Chaplin put his Little Tramp and $1.5 million of his own money on the line to ridicule Hitler. Plus, he was instrumental in raising millions of dollars for Jewish refugee centers. It is a very funny film and a brave one. Chaplin never played a little man with a mustache again.
Chaplin was always open in his criticism of the injustices he saw taking place his adopted country, the good old USA. He became a target of Right-Wing Conservatives. Congressperson John Rankin of Mississippi pushed for his deportation. In 1952, J. Howard McGrath, the Attorney General announced that Chaplin, who was on a sailing vacation, would not be permitted to return to the USA unless he could prove his “moral worth.” Chaplin was furious and refused to return, taking up residence on a small farm in Switzerland.
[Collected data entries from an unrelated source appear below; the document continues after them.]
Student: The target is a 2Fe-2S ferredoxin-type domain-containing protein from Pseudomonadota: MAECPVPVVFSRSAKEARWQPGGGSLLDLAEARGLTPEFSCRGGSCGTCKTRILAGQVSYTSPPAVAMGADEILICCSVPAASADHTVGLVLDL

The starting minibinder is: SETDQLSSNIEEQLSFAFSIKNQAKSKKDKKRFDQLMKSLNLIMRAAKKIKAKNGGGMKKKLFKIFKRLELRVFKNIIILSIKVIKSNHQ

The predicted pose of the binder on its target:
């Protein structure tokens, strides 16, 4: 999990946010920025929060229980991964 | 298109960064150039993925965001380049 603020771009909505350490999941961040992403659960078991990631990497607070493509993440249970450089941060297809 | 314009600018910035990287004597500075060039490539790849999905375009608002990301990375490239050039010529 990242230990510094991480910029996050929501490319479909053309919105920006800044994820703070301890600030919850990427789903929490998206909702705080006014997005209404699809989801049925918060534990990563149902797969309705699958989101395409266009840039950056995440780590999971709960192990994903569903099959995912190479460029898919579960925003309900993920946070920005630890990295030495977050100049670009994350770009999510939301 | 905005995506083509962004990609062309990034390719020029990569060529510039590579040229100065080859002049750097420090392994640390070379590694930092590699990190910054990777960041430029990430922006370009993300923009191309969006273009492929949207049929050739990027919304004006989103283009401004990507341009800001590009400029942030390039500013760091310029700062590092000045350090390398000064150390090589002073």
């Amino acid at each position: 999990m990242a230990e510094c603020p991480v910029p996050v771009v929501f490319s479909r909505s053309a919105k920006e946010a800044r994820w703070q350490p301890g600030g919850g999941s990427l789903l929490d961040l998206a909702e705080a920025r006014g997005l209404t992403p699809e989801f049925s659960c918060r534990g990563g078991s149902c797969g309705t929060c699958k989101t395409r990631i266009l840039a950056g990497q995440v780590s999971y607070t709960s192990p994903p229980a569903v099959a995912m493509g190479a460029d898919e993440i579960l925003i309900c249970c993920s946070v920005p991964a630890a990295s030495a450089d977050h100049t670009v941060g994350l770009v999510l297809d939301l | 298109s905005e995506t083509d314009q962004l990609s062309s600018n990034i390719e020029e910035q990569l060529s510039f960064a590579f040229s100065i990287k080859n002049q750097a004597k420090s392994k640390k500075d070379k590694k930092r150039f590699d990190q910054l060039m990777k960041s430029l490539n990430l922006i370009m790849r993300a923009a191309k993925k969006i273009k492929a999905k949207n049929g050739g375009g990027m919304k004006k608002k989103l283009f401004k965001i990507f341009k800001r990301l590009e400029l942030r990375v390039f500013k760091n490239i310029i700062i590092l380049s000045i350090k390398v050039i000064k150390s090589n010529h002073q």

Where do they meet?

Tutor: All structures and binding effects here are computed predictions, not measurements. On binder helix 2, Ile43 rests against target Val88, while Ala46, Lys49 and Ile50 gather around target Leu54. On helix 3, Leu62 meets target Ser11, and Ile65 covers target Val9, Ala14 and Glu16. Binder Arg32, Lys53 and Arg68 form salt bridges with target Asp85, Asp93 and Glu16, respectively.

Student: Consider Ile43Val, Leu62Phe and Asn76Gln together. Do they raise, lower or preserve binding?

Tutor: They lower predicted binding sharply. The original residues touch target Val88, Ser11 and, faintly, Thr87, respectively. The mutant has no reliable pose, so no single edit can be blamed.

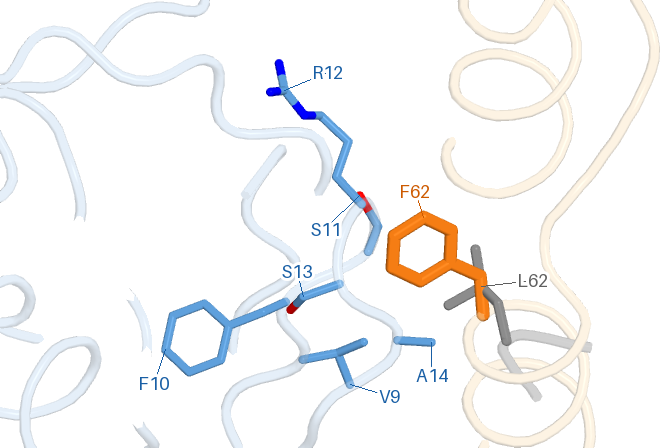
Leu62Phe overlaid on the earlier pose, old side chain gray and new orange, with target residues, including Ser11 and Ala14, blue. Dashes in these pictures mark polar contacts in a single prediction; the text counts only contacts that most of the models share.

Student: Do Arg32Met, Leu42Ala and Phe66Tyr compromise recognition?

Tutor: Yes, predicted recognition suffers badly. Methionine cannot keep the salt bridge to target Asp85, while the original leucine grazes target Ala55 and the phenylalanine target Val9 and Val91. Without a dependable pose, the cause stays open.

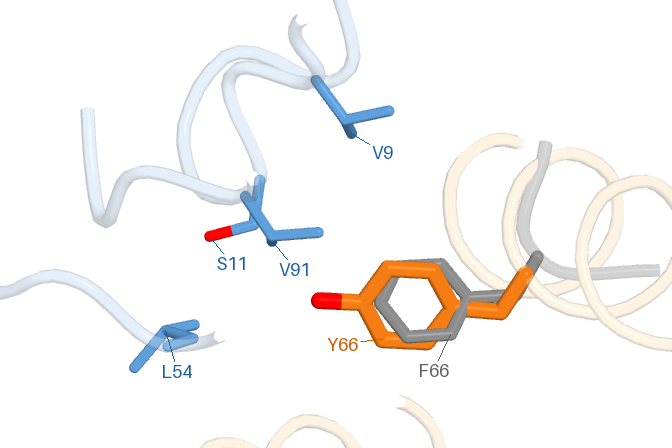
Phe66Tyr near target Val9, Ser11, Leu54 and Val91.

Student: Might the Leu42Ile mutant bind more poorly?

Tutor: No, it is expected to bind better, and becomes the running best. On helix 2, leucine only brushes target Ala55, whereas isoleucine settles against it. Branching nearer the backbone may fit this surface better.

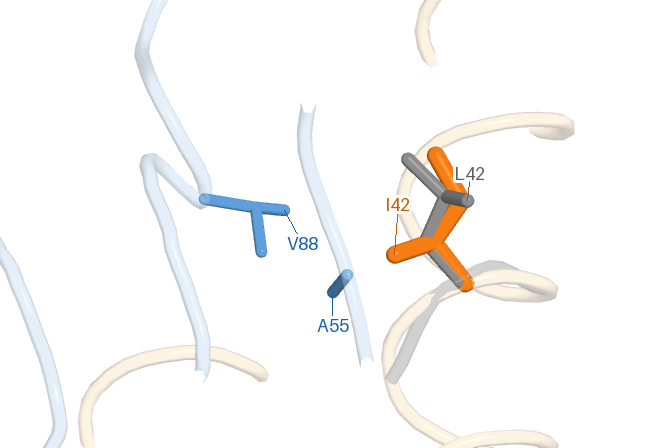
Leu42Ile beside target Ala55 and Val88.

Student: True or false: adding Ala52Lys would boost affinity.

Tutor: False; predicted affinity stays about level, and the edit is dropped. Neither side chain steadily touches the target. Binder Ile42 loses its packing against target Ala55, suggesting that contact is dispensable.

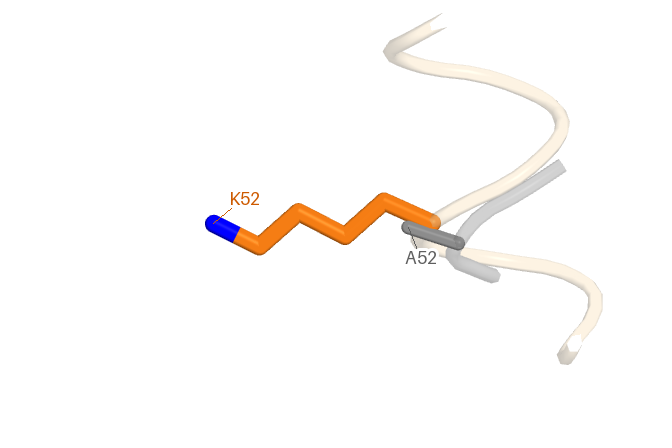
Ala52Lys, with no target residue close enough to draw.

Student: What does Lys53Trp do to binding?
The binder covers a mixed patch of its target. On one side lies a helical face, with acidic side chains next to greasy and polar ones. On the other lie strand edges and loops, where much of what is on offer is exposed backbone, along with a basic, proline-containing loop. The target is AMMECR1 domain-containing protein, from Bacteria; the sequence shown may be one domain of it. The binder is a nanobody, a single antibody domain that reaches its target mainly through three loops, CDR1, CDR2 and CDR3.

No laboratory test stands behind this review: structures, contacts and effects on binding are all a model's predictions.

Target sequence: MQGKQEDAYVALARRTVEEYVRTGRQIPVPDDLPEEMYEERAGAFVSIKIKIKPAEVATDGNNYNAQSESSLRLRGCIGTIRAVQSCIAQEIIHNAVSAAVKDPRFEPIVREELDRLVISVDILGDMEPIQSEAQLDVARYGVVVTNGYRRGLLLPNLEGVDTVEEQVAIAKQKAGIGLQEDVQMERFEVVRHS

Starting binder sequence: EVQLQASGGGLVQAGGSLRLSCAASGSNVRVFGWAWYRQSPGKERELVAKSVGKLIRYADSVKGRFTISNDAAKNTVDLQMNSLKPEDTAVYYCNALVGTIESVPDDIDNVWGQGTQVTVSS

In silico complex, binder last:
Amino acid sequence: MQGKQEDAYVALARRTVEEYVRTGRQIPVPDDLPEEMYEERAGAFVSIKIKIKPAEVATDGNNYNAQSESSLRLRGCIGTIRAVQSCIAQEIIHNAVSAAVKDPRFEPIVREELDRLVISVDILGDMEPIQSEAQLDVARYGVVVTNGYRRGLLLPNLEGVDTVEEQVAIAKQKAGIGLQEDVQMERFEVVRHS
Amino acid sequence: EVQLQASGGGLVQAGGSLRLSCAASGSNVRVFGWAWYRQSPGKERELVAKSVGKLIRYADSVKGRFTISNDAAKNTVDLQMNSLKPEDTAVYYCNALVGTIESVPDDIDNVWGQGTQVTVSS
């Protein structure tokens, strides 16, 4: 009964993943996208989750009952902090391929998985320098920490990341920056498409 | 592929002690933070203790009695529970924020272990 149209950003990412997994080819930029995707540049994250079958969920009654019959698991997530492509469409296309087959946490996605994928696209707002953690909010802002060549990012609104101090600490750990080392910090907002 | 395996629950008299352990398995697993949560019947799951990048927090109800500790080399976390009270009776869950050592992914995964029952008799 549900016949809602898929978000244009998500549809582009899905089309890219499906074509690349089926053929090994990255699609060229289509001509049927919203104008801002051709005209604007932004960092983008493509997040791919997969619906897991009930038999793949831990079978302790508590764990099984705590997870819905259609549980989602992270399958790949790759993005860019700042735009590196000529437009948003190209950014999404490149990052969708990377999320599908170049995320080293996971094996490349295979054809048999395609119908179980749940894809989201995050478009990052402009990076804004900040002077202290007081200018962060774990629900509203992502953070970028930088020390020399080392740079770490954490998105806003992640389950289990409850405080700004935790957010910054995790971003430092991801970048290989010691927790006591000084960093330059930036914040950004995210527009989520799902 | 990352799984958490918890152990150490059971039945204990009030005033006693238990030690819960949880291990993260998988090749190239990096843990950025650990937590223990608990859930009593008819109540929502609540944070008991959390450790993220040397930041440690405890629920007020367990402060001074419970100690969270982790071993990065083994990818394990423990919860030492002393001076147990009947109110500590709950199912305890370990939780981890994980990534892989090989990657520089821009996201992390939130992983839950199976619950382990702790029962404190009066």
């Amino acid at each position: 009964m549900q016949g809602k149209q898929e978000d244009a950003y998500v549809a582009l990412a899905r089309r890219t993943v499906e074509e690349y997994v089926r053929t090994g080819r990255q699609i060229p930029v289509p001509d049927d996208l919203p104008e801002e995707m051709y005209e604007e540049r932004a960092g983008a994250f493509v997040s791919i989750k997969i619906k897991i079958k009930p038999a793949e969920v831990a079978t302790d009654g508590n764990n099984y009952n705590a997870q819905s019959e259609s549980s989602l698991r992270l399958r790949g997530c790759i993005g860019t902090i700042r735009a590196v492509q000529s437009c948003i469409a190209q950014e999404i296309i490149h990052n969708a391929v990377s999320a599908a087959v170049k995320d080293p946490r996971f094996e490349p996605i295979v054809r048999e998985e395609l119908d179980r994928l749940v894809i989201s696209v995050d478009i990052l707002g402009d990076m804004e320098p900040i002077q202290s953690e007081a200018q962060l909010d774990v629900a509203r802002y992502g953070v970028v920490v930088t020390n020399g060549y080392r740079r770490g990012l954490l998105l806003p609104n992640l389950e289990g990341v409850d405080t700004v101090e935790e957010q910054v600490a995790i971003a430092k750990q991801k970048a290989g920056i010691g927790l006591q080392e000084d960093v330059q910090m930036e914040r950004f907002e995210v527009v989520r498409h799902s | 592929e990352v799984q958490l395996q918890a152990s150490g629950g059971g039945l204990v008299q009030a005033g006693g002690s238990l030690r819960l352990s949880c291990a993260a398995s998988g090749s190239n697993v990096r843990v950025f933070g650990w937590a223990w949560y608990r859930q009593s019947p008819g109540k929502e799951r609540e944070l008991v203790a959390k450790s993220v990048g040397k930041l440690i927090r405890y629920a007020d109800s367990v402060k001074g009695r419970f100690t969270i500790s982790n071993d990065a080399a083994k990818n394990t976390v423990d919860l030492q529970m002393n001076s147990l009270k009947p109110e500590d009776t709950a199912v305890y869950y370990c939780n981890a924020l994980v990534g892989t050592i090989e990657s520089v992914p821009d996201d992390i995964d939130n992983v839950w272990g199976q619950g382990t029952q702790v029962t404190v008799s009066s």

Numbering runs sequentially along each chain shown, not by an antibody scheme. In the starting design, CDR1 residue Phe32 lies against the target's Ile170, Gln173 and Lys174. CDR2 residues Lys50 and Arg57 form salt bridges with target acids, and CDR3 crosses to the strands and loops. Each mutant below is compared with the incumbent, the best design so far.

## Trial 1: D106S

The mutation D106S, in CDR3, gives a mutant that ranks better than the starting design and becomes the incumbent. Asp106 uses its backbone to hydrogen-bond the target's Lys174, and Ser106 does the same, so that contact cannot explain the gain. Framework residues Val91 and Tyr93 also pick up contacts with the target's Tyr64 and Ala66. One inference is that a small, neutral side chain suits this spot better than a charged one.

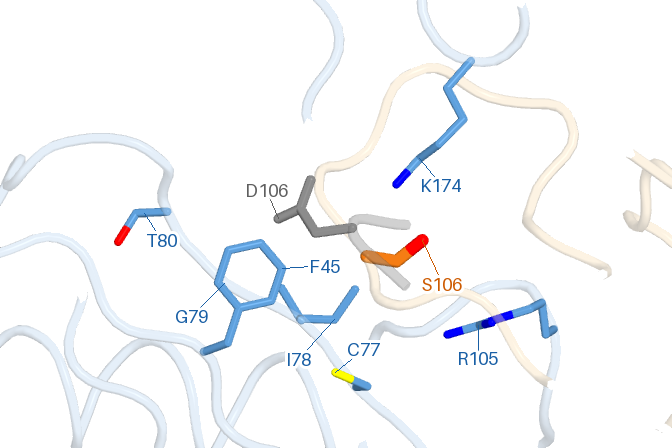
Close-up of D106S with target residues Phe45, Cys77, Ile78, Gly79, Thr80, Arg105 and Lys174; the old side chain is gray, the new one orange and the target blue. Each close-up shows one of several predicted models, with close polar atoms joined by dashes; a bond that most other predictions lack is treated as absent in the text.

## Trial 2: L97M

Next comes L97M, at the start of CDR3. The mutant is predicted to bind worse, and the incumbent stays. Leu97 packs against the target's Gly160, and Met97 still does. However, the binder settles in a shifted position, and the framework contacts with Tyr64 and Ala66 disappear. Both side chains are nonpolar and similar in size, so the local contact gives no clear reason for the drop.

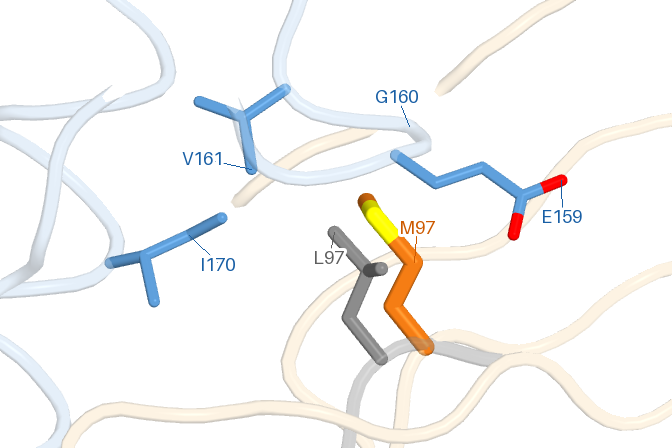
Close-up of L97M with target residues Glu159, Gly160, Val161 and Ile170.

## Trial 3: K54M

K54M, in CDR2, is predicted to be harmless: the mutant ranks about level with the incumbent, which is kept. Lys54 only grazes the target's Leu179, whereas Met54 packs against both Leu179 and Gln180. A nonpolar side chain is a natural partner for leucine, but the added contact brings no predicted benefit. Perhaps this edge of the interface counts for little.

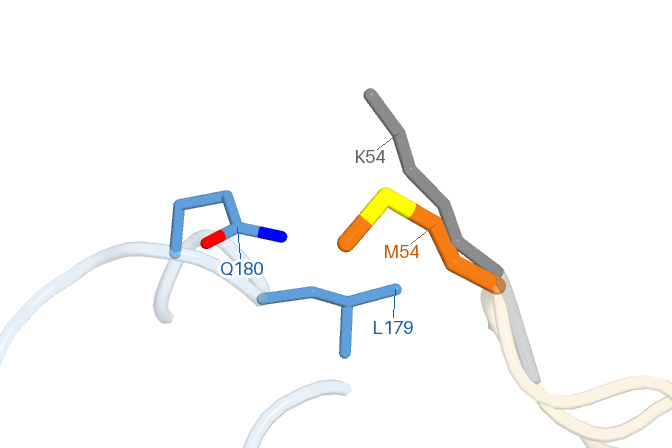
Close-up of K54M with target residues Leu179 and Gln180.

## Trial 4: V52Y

He did not return until 1972, when the Academy of Motion Picture Arts and Sciences gave Chaplin an Honorary Oscar. Chaplin was initially hesitant about accepting but decided to return to the USA for the first time in 20 years. His return attracted a lot of press. At the ceremony he received a 12-minute standing ovation, the longest in the Academy Award history. Visibly emotional, Chaplin accepted his award for “the incalculable effect he has had in making motion pictures the art form of this century”.
In his declining years Chaplin looked back with happiness on his early days in the movies:
I was able to try anything in those days, I was free.